關於魏晉南北朝史的論文寫得比較多,1955年以來,陸續出版了《魏晉南北朝史論叢》、《魏晉南北朝史論叢續編》、《魏晉南北朝史論拾遺》三部集子。本書收錄的多數是散見刊物,未曾收入上述三書的零篇。近作兩篇,其一曾在我們研究室的內部專刊上發表。尚有已發表的論文,有的不足存,有的需要作較大幅度的修改,沒有收入。
隋唐史部分的論文收錄6篇,均未發表或未正式發表。其中《唐修憲穆敬文四朝實錄與牛李黨爭》和《唐代的內諸司使及其演變》兩文自舊講稿中輯錄,其他幾篇為近作。有關隋唐史事的論文過去已發表的需要作較大幅度修改,沒有收入。
敦煌、吐魯番文書研究8篇,除《唐代防丁》一文外,均已發表。過去發表的論文,《敦煌所出唐代法律文書兩種跋》,在解釋編敕與格的關係和條文具體內容上或有可采,但當時未見伯希和取去的敦煌文書,以致定名有誤,且錄文不全,故未收入。另一篇《武則天統治末年的浮逃戶》,主要引據和論點已併入《唐代的客戶》一文,不擬重出。其他已收入研究室專刊《敦煌吐魯番文書初探》的3篇也不收入。
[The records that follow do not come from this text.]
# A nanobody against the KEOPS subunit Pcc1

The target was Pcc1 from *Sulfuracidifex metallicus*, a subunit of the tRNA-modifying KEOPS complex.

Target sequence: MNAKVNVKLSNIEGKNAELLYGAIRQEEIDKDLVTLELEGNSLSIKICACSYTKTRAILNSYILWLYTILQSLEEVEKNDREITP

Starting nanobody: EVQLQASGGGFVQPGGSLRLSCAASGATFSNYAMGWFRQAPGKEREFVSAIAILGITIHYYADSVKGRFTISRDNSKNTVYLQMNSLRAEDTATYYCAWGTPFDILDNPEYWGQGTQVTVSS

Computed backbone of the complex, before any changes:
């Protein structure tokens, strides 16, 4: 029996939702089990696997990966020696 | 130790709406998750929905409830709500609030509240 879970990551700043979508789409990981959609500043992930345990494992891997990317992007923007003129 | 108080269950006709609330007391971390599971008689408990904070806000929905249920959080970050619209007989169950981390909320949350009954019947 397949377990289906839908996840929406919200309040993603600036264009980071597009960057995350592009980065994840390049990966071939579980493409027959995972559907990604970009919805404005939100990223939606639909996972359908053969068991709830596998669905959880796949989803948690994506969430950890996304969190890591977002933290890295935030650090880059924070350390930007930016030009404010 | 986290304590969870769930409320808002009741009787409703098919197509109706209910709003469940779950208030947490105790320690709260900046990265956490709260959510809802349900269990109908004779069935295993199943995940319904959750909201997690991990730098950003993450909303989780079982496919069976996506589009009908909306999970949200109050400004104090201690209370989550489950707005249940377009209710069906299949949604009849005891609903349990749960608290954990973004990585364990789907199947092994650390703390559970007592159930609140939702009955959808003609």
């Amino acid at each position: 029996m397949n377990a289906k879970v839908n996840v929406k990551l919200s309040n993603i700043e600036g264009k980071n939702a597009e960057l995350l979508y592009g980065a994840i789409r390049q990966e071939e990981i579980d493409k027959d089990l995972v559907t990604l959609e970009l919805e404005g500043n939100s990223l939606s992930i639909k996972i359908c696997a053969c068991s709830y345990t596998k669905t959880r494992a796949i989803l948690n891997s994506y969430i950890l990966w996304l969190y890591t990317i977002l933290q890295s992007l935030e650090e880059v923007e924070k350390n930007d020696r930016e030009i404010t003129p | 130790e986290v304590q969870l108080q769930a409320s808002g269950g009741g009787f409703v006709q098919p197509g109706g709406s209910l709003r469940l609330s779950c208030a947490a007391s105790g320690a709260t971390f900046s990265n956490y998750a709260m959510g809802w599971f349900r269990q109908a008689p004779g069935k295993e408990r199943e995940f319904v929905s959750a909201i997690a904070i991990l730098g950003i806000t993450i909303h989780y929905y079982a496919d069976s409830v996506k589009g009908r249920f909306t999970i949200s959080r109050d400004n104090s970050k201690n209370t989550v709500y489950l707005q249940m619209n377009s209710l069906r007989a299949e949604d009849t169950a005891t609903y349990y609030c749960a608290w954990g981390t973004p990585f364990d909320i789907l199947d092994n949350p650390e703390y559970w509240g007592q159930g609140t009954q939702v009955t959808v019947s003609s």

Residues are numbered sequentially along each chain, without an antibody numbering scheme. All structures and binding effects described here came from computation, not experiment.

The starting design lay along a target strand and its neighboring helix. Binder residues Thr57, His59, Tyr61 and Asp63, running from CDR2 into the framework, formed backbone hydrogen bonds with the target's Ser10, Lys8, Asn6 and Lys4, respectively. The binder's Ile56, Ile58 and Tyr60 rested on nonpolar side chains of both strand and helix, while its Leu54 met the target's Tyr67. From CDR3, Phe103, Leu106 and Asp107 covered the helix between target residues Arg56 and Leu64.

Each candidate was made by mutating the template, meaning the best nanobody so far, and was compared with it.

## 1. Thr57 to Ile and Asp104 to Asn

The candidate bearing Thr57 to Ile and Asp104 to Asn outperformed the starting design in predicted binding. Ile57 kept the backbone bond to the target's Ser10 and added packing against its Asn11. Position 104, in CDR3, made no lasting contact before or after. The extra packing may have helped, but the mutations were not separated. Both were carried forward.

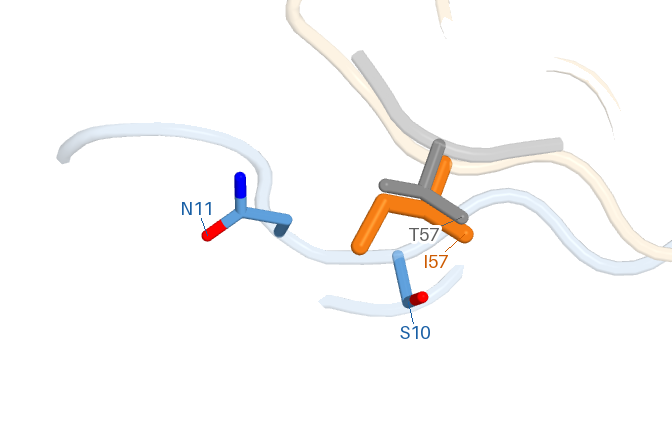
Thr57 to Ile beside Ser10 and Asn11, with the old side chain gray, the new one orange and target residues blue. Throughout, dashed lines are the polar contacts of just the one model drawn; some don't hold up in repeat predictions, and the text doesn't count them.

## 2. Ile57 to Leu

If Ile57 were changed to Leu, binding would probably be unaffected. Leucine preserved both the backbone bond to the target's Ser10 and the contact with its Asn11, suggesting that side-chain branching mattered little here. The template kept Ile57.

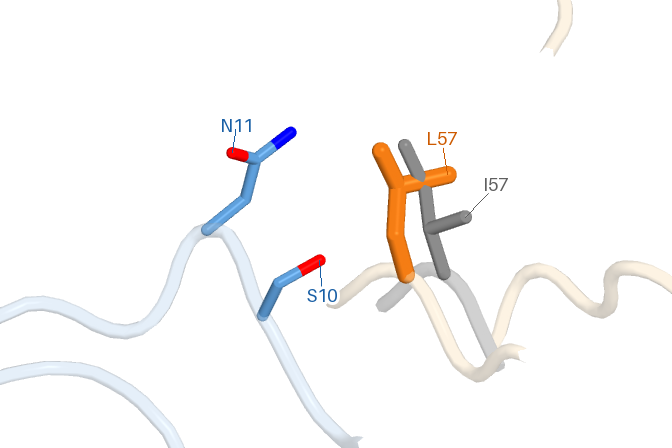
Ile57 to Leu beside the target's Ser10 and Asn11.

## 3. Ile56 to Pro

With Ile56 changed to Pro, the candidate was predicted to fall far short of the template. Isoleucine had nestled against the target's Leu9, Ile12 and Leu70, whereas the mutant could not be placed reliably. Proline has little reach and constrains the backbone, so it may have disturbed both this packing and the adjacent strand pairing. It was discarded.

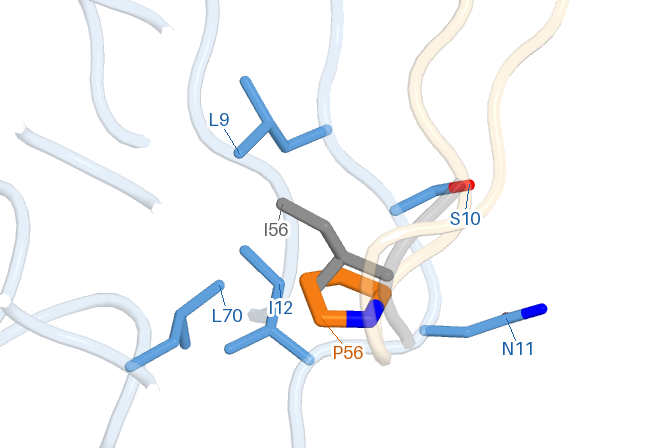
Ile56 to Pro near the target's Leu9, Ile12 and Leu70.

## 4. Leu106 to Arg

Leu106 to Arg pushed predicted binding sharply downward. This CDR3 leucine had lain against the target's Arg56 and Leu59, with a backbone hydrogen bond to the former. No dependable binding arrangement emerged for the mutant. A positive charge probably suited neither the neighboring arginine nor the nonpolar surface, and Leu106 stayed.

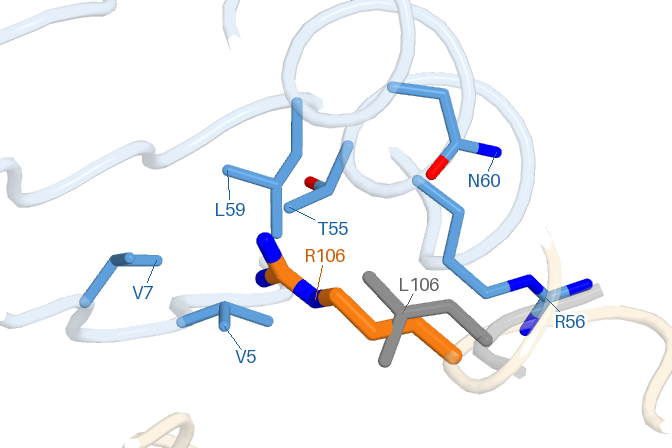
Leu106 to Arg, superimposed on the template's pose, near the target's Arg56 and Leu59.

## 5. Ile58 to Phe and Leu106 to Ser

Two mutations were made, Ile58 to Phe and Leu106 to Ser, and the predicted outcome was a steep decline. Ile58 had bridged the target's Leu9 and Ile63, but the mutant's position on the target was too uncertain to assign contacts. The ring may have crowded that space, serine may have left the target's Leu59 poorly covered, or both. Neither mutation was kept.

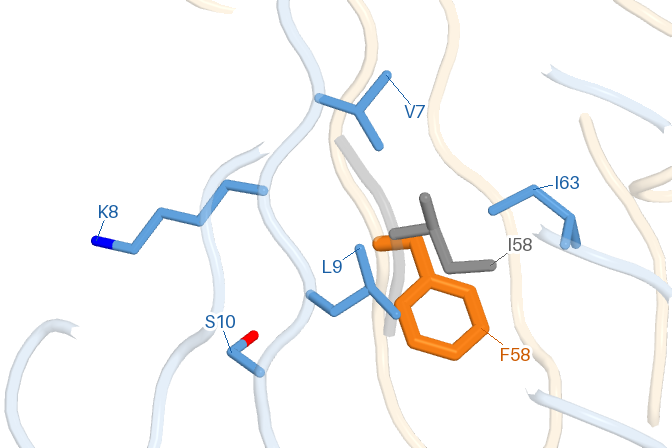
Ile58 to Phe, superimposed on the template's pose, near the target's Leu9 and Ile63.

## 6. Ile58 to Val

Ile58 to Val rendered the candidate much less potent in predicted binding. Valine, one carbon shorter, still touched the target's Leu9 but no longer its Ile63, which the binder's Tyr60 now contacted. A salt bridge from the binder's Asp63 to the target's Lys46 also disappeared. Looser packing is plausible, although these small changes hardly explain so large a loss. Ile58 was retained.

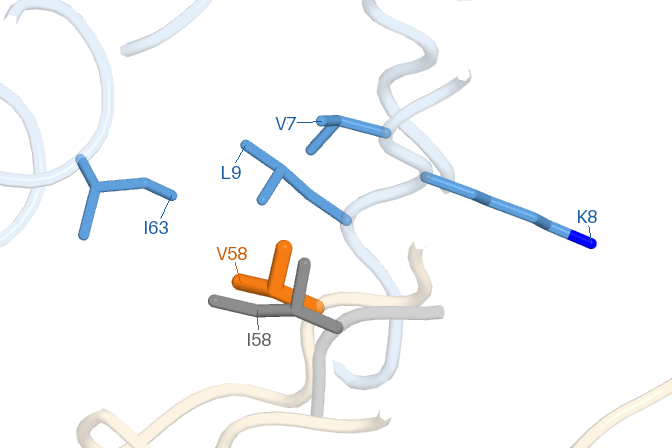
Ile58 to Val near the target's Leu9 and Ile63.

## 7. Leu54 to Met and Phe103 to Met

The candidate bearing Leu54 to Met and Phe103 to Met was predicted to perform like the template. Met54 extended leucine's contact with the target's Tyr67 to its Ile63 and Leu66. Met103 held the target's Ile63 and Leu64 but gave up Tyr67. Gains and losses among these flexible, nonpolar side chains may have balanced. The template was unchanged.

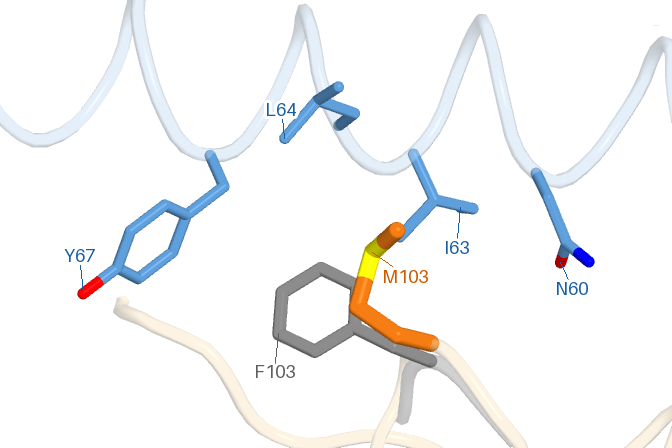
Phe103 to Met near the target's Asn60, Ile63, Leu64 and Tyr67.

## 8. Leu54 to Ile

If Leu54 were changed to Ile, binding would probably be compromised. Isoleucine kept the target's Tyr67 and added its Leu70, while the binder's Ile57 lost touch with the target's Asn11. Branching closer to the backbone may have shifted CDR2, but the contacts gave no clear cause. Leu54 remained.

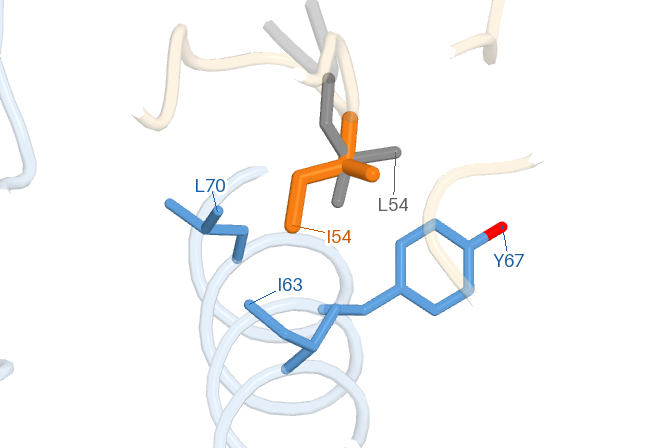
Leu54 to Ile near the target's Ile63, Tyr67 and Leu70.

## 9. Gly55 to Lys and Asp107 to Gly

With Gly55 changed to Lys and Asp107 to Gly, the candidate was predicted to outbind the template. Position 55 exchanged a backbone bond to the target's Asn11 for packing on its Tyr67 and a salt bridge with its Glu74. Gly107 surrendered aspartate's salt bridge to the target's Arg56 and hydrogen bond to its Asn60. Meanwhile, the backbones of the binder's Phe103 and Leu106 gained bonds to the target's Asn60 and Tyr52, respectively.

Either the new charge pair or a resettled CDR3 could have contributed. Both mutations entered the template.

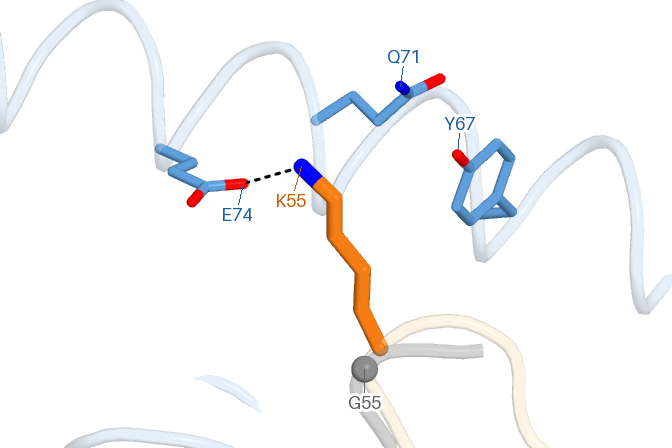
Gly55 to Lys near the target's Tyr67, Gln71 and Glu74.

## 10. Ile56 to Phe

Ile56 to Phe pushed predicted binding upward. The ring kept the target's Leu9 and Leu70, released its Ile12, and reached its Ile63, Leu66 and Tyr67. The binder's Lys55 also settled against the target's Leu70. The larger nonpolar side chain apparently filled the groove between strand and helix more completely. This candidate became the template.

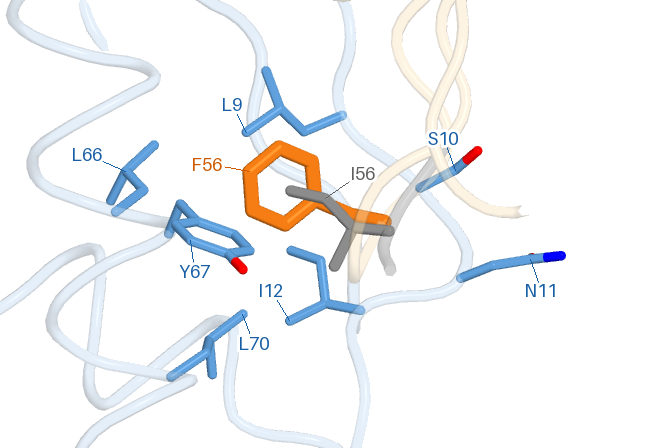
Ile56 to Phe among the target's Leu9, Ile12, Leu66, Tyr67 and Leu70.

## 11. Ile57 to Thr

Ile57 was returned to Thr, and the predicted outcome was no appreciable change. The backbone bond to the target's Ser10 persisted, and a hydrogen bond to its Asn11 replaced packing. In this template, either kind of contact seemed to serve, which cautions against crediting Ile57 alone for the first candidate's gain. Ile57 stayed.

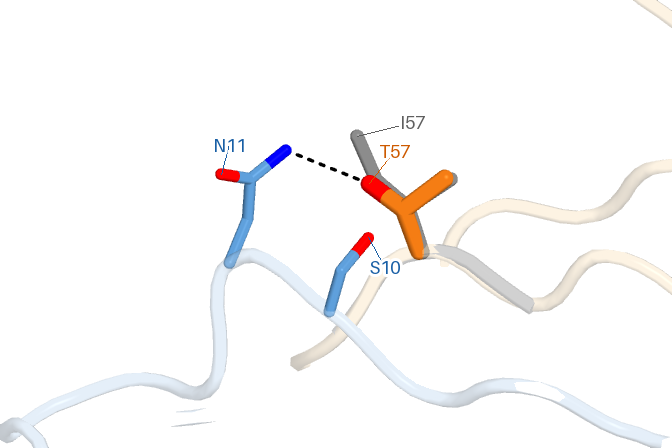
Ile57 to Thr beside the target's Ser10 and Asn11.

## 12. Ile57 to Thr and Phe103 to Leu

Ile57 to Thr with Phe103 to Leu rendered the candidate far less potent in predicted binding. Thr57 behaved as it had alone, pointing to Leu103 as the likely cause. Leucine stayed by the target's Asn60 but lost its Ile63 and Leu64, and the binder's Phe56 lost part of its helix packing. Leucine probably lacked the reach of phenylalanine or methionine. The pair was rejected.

四十餘年來我在學術途徑上探索的陳跡,到此次結集,大致已盡。
時間將近半個世紀,回顧陳跡,至多只是在前人沒有注意到的或尚有疑義的問題上「補苴罅漏」而已,更何況限於學力,就是這一點微末成果也不免錯誤,有待於同志們的批評指正。在學術上百家爭鳴獲得進一步貫徹的今天,我國史學必將在歷史唯物主義指導下蓬勃發展,我這一點已往陳跡如果在今後史學研究的途程中留著微弱的迴響,那我也可聊以解嘲了。
最後,我應當感謝中華書局繼《魏晉南北朝史論拾遺》之後,又出版我這本書;還應當感謝中華書局張忱石同志,歷史研究所張澤咸同志、張弓同志為此書作了細緻的校訂,得以改正一些校勘上的錯誤。